One of them is “The Gates” project, conceived in 1979, which would see 11,000 steel-framed gates, each 15 feet high, draped with saffron colour fabric in New York’s Central Park, hopefully for two weeks in the autumn, “sometime in the future.”

The second is the 1992 idea of having fabric panels suspended horizontally above a 10.7-kilometre (around 6.7 miles) long stretch of the Arkansas River in Colorado in the United States. In both cases the couple has yet to win approval from U.S. authorities.

Christo, born in the small Bulgarian town of Gabrovo in 1935, the son of cosmopolitan parents, studied in Vienna and Geneva after fleeing the country in the 1950s.

He ended up in Paris where he met and married Jeanne Claude, daughter of an aristocratic French general named de Guillebon. They have been collaborating on art projects ever since.

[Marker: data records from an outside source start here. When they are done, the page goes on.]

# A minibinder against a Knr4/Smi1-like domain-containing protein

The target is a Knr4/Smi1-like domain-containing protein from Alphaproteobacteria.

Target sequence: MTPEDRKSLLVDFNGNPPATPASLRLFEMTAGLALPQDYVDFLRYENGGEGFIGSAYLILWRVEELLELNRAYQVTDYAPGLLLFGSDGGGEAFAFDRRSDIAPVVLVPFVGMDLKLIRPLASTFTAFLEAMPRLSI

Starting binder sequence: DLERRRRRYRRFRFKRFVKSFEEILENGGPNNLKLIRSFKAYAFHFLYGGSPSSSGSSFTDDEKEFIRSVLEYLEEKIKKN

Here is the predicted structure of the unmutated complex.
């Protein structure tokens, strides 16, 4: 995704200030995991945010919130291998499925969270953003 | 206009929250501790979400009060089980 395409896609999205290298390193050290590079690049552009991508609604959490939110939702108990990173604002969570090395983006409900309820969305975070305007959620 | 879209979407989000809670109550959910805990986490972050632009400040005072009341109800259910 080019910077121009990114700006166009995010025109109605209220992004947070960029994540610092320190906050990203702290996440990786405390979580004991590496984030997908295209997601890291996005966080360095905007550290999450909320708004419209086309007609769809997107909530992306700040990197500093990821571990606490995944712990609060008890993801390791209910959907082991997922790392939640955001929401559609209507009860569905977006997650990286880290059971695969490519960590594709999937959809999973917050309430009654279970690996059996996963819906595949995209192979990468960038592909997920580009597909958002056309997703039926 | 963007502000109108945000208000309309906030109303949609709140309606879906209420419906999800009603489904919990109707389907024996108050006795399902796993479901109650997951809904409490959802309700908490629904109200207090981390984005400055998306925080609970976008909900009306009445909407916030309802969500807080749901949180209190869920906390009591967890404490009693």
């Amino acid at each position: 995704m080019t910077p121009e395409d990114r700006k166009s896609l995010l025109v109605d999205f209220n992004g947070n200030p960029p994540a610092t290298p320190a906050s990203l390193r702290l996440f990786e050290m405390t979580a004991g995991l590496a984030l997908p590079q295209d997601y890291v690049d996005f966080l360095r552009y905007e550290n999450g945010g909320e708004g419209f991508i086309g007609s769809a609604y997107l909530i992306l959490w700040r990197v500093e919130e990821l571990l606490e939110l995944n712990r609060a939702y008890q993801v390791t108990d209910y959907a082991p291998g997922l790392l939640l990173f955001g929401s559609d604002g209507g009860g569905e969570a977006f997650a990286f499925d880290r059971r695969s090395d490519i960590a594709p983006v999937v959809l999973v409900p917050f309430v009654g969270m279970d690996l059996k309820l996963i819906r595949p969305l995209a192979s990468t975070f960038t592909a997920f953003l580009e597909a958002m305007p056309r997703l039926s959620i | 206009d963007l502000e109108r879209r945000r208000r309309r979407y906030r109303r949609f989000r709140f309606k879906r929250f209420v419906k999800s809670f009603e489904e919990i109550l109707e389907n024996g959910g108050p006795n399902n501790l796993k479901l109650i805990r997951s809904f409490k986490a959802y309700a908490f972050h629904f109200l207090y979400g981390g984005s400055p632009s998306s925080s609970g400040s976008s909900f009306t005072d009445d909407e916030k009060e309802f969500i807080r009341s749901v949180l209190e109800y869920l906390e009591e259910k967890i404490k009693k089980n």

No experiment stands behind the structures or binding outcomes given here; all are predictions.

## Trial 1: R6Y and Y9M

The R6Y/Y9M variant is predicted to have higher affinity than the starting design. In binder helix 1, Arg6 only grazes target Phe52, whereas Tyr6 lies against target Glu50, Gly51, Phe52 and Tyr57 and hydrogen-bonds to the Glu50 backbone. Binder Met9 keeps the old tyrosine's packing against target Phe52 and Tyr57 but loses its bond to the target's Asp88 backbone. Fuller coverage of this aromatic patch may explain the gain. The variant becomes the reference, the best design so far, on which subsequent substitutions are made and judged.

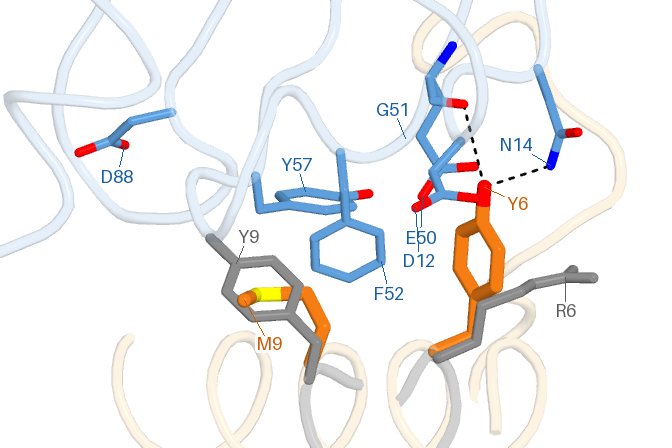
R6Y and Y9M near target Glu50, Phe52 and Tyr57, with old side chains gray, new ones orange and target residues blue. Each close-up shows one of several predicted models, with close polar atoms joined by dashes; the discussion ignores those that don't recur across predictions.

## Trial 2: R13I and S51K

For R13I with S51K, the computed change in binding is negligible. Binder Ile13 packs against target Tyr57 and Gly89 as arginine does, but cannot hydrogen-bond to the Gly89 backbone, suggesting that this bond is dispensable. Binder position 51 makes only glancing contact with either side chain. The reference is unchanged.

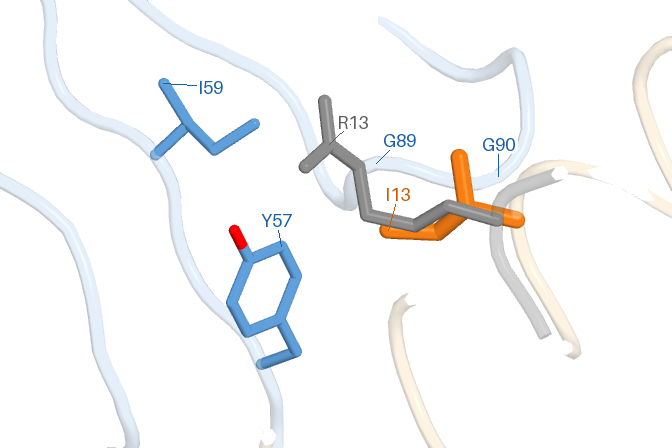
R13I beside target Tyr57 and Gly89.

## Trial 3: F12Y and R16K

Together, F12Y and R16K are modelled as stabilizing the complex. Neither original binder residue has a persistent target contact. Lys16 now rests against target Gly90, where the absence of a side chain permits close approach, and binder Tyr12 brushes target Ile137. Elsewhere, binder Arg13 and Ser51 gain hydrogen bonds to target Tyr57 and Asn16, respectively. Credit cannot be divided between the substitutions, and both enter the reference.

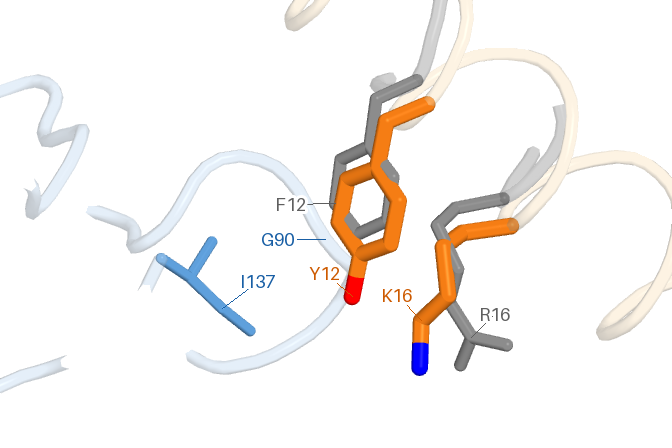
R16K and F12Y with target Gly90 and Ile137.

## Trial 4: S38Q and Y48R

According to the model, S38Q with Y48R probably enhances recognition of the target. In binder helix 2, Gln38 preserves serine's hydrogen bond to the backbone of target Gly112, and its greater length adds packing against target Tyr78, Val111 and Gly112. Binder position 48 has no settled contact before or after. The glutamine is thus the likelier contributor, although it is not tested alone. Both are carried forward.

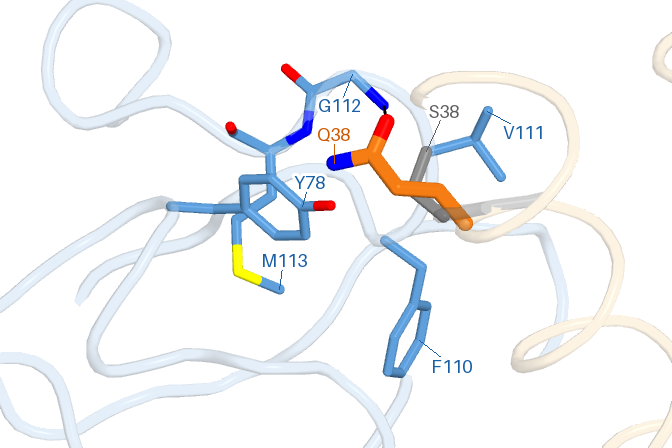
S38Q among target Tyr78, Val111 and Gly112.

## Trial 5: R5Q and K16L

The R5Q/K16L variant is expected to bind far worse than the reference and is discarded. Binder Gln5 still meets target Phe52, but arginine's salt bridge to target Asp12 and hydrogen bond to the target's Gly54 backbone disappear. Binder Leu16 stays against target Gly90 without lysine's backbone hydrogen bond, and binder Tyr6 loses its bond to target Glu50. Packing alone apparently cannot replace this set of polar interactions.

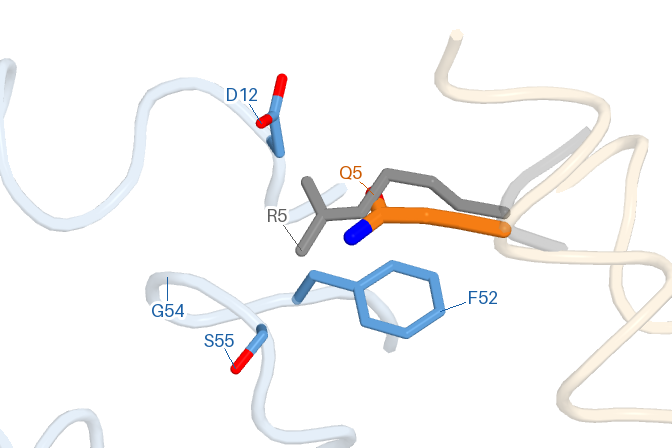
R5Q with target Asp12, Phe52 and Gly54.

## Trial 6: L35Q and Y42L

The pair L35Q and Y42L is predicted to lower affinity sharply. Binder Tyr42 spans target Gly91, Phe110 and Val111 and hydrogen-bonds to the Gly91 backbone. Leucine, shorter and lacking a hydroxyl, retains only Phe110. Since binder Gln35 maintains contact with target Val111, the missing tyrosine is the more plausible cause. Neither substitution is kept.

Aptly, one of Christo’s first open-air stunts was the construction of a second Berlin Wall, made of used oil drums, across one of Paris’s narrowest streets, the rue Visconti in 1962 – one year after the real Wall went up in Berlin. Bigger projects followed.

His “Wrapped Air Segment” at the Kassel Documenta art show in 1968 won him international acclaim and was followed by the sensational wrapping of 92,900 square metres of Australian coastline near Sydney.

Other projects have included “Valley Curtain,” a 110-kilometre nylon curtain running across the Colorado valley, “Surrounded Islands” the encircling of 11 Florida islands in rings of pink textile, the 1985 “Wrapped Pont Neuf” in Paris and “Umbrellas,” 3,100 yellow and blue umbrellas spread over sites in Japan and California.

But it was the Reichstag wrap which won them most world media headlines, and the enduring love of the Berliners. The two exhibitions open Saturday and run through to December 30.